Major Jade Hamilton. PHOTO/SUPPLIED
Wairarapa man Jade Hamilton joined the New Zealand Army for adventure and he has got plenty of that, with deployment to Camp Taji in Iraq mentoring soldiers to fight terrorism.
Major Hamilton was a member of the ninth New Zealand Defence Force contingent to be deployed to Camp Taji, where they worked with Australian Defence Force personnel to mentor Iraqi soldiers. The contingent returned to New Zealand last week.
About 46,000 Iraqi Security Forces personnel have been trained by the NZDF/ADF Building Partner Capacity mission since 2015 and over time the focus has shifted from training soldiers to mentoring trainers in the Iraqi Security Forces.
Major Hamilton, who is from Kahutara and attended Kurunui College in Greytown, was attracted to sign up in 2007 by army posters placed around the school.
“Growing up, I enjoyed sports and the outdoors and those posters sold me on the idea,” he said. “I just loved the promise of adventure and the fact that it was something different.
“Once you are in you find there is such a great sense of teamwork and such a variety of roles that there is something that would appeal to almost everyone.”
This was Major Hamilton’s second deployment to Camp Taji, having been posted there in 2016-17 with the fourth rotation of NZDF soldiers to the training mission.
Before that, he was deployed to the Solomon Islands during national elections in 2010 to support the regional assistance mission, and to Bamyan Province in Afghanistan in 2010-11, as part of the New Zealand Provincial Reconstruction team.
This time, his role as Training Team Officer Commanding in Taji was to oversee and manage the delivery of training and mentoring of mentors to the Iraqi Security Forces.

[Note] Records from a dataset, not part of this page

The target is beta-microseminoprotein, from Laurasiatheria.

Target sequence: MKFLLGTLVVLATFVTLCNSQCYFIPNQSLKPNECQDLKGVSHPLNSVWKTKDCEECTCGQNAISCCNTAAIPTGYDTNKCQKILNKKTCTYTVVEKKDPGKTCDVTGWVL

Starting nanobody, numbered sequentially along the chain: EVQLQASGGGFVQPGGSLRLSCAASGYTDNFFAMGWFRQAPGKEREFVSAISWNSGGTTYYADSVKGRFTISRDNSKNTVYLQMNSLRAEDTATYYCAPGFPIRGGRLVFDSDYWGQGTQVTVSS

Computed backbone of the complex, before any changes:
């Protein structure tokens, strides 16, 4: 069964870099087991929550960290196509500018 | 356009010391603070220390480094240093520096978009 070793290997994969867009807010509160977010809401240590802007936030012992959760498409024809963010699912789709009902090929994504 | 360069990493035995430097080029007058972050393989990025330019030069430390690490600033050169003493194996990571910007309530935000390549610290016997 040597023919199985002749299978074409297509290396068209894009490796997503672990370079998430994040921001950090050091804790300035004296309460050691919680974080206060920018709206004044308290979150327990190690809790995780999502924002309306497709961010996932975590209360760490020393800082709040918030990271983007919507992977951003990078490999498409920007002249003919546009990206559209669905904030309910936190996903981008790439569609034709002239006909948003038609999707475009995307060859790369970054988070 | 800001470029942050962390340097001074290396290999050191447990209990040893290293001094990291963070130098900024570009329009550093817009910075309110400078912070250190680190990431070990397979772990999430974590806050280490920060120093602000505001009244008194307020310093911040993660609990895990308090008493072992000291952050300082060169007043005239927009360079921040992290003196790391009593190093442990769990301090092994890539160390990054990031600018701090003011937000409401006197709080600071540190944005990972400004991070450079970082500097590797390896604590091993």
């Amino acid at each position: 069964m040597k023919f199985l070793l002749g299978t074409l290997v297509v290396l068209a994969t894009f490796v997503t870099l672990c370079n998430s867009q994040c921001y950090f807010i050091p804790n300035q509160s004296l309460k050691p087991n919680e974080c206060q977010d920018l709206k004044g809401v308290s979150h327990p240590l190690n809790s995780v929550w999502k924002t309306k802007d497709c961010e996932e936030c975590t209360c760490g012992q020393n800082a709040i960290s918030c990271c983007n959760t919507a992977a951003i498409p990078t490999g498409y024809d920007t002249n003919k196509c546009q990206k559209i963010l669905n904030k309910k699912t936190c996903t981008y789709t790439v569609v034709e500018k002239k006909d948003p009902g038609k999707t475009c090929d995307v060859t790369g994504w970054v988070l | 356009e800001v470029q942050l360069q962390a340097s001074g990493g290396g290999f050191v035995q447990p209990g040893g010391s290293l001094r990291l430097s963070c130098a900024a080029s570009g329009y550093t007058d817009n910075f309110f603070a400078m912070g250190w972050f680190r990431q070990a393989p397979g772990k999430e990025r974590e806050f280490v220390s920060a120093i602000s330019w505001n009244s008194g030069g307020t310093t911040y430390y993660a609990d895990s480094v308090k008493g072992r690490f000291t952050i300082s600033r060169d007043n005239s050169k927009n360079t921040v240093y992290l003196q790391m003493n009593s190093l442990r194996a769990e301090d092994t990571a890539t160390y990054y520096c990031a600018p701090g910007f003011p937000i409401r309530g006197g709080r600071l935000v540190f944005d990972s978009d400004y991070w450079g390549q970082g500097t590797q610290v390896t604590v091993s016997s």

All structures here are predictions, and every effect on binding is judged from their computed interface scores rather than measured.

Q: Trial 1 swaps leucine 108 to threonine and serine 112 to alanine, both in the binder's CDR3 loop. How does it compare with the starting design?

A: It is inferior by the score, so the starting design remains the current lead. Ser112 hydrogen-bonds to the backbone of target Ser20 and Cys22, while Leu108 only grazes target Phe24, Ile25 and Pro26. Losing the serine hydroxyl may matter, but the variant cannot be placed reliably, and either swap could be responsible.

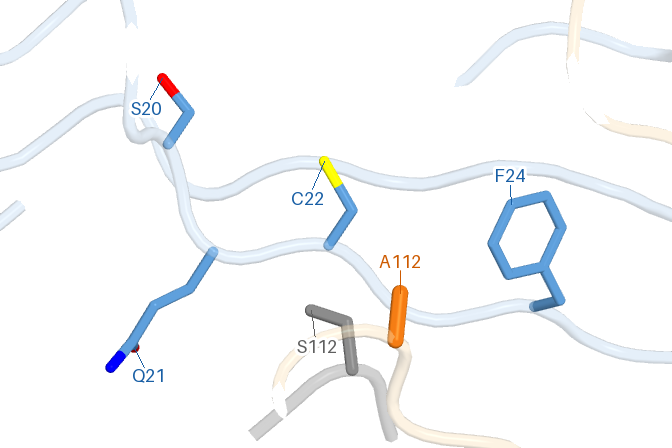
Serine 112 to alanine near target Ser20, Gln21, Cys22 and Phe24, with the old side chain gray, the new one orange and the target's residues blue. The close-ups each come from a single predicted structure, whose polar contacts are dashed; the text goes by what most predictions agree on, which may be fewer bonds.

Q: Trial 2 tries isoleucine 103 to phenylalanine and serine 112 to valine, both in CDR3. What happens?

“At this stage of the mission we concentrated on training and mentoring the Iraqi instructors, who are the ones who actually deliver the training to the [Iraqi] soldiers,” he said.
“On the previous deployment we were training the Iraqi units directly. It is pleasing to see the progress that has been made in the past few years, with the shift to training and mentoring the instructors, so that Iraqis can train Iraqis.”

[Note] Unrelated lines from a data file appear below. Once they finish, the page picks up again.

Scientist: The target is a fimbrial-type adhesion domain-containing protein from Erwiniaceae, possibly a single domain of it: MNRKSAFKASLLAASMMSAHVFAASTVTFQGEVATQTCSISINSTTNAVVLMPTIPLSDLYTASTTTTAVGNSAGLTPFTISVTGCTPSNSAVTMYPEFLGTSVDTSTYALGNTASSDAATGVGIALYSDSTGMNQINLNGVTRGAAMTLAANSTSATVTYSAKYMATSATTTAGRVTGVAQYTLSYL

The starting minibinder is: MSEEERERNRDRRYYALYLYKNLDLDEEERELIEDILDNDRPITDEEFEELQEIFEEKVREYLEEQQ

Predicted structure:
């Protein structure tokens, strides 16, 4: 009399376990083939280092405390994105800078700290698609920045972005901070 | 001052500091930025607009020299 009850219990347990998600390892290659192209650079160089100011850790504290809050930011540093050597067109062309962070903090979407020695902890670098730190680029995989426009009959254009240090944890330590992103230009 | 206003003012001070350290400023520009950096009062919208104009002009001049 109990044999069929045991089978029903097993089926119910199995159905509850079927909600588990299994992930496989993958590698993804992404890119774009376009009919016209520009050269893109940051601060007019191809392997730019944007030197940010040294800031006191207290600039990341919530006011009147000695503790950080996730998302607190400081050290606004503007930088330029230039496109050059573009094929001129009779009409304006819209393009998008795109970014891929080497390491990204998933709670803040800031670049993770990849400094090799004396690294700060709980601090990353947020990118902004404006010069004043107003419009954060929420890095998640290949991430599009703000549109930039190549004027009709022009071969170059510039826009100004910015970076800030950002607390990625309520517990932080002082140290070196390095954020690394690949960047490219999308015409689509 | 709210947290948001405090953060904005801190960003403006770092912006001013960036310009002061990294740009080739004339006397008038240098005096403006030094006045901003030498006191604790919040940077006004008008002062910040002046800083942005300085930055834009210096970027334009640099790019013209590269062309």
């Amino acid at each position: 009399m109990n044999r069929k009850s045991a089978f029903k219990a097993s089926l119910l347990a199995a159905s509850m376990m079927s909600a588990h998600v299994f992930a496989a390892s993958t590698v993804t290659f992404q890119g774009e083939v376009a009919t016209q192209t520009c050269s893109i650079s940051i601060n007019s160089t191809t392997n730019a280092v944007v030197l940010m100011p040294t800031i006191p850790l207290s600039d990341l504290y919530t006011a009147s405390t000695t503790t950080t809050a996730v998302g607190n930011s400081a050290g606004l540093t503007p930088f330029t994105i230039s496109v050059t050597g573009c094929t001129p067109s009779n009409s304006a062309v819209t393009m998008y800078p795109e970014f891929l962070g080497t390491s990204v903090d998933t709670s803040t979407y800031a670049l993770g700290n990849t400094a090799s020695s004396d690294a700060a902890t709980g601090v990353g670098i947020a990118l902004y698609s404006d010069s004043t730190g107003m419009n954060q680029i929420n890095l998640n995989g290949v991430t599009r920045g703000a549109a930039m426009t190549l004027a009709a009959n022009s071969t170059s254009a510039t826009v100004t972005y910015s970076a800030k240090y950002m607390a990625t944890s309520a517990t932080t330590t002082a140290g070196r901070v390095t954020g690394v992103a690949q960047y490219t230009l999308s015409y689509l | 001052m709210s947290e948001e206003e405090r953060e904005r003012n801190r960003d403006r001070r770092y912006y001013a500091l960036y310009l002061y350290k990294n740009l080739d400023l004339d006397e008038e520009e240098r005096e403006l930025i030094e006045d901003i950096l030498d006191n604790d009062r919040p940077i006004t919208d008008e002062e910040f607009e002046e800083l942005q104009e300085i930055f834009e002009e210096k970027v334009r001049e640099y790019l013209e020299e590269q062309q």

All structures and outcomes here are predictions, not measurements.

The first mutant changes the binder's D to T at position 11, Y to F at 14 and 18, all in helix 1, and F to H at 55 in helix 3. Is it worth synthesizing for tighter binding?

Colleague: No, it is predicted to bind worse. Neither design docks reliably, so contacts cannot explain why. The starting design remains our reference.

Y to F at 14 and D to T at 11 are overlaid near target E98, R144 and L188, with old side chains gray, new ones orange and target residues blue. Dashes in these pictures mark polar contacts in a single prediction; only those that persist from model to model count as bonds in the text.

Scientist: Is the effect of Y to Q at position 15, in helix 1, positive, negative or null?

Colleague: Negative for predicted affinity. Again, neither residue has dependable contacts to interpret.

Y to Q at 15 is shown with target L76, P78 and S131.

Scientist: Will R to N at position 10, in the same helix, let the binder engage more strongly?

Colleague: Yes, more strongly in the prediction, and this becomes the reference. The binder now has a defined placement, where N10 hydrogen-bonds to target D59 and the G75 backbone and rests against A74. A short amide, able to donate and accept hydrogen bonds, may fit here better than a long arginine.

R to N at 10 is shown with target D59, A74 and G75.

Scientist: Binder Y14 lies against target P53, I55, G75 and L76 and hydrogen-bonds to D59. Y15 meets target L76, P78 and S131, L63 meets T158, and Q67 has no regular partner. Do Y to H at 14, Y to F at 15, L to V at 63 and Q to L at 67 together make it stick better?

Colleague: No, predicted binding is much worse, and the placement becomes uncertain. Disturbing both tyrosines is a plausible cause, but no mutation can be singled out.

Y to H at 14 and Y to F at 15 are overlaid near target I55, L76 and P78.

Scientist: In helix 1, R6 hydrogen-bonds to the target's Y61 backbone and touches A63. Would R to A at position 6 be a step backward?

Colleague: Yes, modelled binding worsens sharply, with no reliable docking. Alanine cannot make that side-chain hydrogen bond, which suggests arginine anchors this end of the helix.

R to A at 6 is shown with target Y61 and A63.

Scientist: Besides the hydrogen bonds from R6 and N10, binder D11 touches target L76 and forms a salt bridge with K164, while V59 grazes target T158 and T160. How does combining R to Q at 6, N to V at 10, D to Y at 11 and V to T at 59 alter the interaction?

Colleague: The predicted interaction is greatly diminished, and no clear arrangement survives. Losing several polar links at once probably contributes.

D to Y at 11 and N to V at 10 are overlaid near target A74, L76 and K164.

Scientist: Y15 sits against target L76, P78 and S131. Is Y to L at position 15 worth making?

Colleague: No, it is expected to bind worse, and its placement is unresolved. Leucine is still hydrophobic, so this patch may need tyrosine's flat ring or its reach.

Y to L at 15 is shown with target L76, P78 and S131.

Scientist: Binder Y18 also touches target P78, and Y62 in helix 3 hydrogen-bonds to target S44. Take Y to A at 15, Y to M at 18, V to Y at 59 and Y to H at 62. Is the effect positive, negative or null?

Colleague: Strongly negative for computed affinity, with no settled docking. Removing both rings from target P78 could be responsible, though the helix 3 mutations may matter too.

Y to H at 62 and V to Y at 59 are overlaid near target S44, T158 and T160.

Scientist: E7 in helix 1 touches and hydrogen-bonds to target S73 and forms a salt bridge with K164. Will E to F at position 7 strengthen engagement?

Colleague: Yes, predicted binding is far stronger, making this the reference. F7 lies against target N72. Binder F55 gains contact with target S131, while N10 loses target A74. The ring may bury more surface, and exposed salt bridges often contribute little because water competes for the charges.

The other huge difference was the urgency surrounding the training on his previous deployment, Major Hamilton said.
“ISIS was still a huge threat in many parts of Iraq and the battle to retake Mosul was at its height, so the focus was primarily on equipping, training and preparing the ISF for the immediate fight.

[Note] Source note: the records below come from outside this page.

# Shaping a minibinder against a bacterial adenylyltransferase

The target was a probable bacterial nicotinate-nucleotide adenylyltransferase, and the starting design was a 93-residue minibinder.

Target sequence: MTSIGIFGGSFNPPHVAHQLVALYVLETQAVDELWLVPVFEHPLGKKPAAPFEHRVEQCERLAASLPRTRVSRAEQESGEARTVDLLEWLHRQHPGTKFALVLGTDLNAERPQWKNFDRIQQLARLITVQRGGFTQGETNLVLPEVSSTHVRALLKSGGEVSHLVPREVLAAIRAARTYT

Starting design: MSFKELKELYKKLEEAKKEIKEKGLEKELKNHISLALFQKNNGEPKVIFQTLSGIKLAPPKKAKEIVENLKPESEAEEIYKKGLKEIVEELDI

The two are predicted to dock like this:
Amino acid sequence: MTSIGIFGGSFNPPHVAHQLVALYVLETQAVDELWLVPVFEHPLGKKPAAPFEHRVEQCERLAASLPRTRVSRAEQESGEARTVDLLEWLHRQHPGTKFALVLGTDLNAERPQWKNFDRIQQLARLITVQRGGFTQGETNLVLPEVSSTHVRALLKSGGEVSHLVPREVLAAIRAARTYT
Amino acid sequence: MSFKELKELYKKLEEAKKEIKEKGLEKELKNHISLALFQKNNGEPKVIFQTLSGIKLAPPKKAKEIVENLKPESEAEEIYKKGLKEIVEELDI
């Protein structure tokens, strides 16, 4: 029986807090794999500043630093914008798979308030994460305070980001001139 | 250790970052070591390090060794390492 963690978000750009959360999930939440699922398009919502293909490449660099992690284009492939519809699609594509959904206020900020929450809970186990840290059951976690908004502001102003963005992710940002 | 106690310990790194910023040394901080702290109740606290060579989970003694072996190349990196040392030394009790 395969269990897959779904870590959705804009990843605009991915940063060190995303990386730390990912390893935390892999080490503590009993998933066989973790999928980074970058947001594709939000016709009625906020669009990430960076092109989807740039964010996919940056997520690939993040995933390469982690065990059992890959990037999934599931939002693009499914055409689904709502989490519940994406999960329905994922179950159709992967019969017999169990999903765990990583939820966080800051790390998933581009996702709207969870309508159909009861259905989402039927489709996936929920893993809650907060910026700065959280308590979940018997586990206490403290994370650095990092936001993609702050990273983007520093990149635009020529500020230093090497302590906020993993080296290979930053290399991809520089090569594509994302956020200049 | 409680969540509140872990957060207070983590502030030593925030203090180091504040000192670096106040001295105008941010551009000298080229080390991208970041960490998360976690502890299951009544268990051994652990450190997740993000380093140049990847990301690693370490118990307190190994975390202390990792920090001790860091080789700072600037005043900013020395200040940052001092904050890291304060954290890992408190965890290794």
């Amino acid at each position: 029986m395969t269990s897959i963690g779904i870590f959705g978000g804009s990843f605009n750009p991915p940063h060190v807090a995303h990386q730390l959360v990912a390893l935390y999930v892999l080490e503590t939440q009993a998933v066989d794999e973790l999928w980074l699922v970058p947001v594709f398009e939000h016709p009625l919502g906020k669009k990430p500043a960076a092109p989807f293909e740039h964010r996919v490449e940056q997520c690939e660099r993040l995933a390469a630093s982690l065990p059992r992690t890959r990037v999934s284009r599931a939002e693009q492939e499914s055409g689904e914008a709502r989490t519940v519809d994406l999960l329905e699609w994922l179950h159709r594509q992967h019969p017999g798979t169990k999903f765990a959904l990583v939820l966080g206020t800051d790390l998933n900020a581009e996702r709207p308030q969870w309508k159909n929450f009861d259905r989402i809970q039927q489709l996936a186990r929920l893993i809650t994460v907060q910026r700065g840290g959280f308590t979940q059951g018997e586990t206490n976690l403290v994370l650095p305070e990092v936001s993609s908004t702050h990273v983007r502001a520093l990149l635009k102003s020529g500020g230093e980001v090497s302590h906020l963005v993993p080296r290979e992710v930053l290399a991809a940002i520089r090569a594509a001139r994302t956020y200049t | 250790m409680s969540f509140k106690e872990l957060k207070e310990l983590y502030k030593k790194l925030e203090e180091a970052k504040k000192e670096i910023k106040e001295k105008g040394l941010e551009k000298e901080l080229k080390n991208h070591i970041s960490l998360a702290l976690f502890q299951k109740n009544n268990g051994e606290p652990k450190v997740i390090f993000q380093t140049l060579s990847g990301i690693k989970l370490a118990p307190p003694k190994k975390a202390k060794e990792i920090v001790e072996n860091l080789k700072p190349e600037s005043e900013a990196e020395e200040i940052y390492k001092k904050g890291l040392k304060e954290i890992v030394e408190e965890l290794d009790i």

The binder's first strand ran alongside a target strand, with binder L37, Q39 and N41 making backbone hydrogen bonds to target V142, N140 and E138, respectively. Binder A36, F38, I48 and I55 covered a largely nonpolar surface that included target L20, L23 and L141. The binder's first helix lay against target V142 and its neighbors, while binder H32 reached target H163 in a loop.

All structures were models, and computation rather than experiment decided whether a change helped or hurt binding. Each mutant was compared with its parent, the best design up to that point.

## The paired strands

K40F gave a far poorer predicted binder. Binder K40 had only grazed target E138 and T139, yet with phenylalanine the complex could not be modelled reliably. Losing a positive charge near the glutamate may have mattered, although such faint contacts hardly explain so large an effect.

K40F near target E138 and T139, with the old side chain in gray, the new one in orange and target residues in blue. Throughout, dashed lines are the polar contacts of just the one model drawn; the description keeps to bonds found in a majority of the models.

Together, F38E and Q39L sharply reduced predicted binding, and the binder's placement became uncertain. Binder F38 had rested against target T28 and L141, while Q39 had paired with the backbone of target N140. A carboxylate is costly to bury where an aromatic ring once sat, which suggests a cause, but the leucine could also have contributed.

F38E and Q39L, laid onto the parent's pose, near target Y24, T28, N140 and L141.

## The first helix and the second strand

“It was good to see the progress that the ISF had made in securing Iraq since I was last there.”
A normal day for the contingent in Taji started early, to beat the heat, he said.
“We headed out to the training areas and linked up with our ISF trainers and training audience, co-ordinated the training for the day, stood back and observed the trainers giving lessons and executing training activities, conducted an after-action review and then returned to our work place to prepare for the following day.
“Then it was gym, social time, sleep, repeat.”